I watched this great talk on adding low level memory management into OCaml with modes, and it got me thinking. Modes have an interesting behavior. They’re essentially a different annotation on values that’s completely orthogonal to types. They can be used to annotate whether a type is stack allocated (local), or heap allocated (global). They’re deep, i.e. a type with a global mode can only contain other types with a global mode. This is important for avoiding use-after-free bugs, since a local mode value is stack allocated, and therefore can deallocated once the function returns. However, there’s a natural subtyping relation in that a value with a global mode can be used as a local value (because the lifetime of a global value is always longer than that of a local one). If this doesn’t make sense, I’d read the blog post for a better explanation.

Anyways, what else is orthogonal to types, deep, and has a natural subtyping relation? React components! React components can be rendered in two places: client and server. A client component can only render client components (deepness). However, you can treat a client component as a server component (subtyping). In other words, you can have a server component render a client component, but not vice versa.

A server component rendering a server component

A server component can render a server component

A server component rendering a client component

A server component can render a client component

A server component rendering a client component

But a client component cannot render a server component

The use client directive is really an indicator of a mode. It’s telling the bundler that this code is in the client mode and therefore certain features are enabled like hooks. It’s also indicating to the bundler that it should error if any server components get imported into this client code.

That’s cool. But what’s the point? First, there’s more than just server and client modes in the React ecosystem. There’s also build time. It’s quite common to have pages that are statically generated, whether that’s using an API queried at build time, or incrementally re-rendering them on the server every few seconds. Perhaps you could have a build mode that refers to components that are rendered at build time. Therefore the subtyping relation would then be: build < server < client.

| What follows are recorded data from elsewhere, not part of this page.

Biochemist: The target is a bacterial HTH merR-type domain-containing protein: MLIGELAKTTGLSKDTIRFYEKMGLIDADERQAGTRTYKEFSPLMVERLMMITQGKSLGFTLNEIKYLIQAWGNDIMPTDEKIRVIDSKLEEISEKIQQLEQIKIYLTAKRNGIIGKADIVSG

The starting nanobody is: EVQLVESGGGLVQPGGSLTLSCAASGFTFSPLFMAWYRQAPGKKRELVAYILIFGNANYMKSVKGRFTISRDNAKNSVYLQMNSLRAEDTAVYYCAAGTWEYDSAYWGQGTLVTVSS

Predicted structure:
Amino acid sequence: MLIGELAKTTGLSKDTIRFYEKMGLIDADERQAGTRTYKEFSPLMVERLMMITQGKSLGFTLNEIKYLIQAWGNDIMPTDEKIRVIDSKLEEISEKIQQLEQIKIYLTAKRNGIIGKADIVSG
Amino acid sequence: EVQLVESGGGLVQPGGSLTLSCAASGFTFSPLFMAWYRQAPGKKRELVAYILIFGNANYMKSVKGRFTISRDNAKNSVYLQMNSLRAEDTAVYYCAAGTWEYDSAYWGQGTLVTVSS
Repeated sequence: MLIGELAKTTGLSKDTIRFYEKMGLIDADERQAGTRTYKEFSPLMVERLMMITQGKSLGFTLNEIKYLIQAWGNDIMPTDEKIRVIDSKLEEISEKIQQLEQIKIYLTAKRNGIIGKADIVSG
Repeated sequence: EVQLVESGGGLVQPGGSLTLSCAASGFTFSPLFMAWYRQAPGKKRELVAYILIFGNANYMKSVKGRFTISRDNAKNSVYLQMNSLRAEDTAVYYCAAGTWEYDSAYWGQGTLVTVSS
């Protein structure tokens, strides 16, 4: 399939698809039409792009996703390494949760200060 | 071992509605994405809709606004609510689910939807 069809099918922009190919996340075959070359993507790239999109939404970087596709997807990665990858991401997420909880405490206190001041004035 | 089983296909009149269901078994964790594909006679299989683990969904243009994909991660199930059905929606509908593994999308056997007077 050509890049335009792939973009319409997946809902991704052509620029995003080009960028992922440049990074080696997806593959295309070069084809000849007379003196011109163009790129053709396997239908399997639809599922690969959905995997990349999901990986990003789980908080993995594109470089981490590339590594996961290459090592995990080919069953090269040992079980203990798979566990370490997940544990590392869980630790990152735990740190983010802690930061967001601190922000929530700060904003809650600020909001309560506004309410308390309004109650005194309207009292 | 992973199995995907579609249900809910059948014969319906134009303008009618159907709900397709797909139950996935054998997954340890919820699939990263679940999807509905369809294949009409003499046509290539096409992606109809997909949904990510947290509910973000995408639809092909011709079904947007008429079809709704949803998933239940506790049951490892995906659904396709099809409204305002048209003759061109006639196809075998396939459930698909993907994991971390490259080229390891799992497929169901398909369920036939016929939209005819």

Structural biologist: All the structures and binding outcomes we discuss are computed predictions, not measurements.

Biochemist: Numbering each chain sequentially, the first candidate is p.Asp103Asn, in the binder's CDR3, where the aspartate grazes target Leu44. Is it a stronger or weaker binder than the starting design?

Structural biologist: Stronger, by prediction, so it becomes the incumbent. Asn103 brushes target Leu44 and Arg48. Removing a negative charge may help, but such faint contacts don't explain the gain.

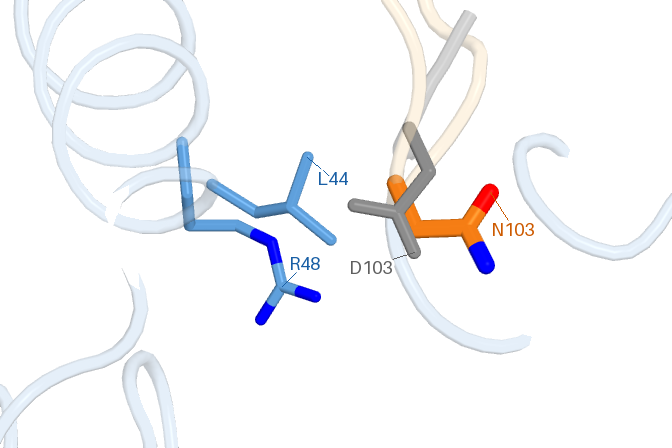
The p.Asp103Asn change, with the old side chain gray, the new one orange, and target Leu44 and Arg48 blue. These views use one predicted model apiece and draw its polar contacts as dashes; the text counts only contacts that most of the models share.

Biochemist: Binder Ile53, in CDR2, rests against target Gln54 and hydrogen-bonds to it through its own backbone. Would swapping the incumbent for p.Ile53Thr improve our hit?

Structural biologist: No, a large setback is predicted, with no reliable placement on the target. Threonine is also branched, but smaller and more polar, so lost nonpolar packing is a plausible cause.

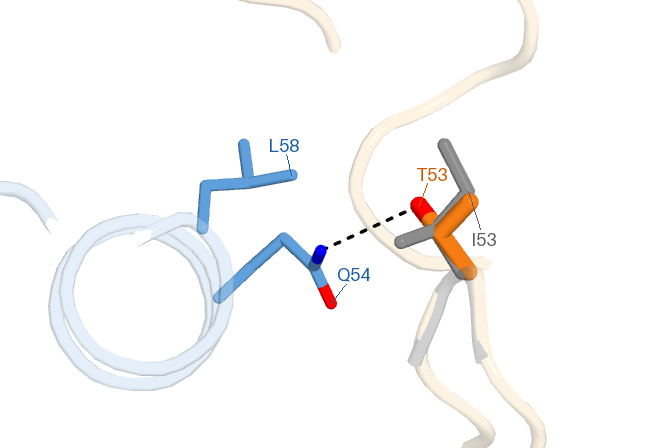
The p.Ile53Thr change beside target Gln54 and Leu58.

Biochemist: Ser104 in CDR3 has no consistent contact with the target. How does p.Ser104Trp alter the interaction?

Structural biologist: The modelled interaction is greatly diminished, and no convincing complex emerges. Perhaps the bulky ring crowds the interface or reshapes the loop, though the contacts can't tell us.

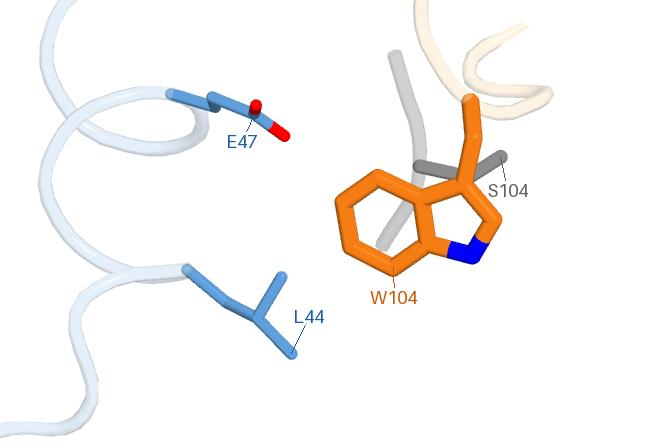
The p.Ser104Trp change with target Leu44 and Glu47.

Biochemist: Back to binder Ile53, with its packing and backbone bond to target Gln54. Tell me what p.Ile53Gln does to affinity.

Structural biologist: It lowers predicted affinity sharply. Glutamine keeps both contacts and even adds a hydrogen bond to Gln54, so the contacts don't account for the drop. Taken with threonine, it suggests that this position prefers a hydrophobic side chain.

You could also think about caching using modes. If a client component gets some props from a server component, those props are static since the server component can’t re-render. In other words, props carry modes and they indicate the props’ mutability. If a component relies only on server mode props, then we can cache more aggressively.

This can also help with linting, since you can track the values and their modes and make sure you’re not trying to use the wrong mode. Yes, there are linters that already check for use client violations, but they’re not as granular.

I’m curious to see if there are other ideas for modes in different contexts. Or maybe more modes for rendering? Maybe you could make a custom mode for an API and invalidate components depending on whether they have this mode? Originally I was trying to model this using Rust lifetimes, but I find OCaml modes are easier to reason about.